> _Dataset excerpts_

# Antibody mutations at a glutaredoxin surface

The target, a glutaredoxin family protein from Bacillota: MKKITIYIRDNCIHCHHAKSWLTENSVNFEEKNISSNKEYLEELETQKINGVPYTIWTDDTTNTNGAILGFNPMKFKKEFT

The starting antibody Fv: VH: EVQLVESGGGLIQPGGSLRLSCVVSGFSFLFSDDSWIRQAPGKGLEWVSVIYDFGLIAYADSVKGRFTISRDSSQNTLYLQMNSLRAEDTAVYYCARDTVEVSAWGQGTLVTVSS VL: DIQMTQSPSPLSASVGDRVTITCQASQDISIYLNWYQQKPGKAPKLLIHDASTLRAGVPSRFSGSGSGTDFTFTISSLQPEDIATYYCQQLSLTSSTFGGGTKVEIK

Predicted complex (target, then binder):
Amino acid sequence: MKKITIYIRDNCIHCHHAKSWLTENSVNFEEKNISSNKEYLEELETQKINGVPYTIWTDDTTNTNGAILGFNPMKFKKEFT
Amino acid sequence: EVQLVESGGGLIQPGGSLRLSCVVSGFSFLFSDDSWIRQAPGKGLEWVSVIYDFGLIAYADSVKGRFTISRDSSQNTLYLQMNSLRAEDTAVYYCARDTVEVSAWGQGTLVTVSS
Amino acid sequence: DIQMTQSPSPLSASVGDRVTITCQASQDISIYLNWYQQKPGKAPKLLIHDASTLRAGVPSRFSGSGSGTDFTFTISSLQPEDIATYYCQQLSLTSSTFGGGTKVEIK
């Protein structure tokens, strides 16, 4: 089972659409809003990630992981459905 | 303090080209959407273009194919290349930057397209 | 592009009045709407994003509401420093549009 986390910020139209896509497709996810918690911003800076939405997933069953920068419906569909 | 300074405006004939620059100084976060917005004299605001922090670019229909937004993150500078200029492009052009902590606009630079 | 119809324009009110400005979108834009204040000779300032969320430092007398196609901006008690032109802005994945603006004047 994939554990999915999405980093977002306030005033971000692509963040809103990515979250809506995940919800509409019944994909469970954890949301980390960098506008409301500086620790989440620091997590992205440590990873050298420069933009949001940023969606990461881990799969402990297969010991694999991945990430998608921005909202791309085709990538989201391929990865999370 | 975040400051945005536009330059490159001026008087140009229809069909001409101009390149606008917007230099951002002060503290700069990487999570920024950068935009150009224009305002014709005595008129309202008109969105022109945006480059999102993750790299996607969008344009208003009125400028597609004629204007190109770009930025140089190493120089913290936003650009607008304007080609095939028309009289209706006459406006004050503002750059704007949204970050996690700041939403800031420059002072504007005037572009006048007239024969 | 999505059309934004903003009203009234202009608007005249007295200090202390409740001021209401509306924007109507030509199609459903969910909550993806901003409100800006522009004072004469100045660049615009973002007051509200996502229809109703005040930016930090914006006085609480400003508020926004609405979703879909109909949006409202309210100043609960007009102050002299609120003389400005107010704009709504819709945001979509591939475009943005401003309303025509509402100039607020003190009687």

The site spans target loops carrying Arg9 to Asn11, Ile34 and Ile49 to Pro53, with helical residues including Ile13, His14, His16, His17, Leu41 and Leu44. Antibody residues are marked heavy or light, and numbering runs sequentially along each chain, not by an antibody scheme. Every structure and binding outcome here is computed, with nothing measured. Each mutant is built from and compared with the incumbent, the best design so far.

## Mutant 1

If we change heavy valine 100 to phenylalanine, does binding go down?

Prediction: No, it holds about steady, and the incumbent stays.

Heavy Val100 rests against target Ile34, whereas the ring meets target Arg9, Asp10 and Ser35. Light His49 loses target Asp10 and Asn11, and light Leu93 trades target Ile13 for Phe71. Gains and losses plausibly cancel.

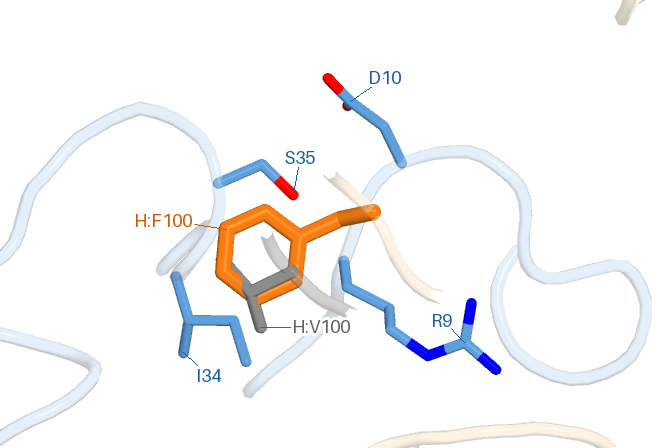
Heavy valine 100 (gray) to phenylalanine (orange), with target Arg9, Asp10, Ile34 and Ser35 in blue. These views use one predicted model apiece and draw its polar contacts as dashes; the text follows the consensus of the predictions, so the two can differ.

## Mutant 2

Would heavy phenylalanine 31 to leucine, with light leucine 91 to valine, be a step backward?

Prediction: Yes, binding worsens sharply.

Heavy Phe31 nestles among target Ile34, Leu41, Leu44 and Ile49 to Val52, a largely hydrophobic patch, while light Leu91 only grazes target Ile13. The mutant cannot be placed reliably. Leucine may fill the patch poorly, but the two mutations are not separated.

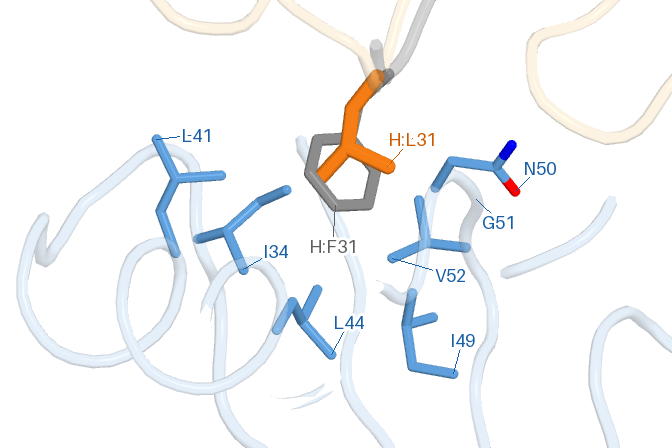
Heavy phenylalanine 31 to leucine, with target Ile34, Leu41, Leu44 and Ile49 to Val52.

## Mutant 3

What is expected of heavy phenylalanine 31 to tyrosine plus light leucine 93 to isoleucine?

> _HOW TO COMPLETE THIS TASK_
Would you output the lines from the one that contains "## Mutant 3" to the end of the data, both ends included, exactly as they appear?

> _FINISHED EXERCISE_
## Mutant 3

What is expected of heavy phenylalanine 31 to tyrosine plus light leucine 93 to isoleucine?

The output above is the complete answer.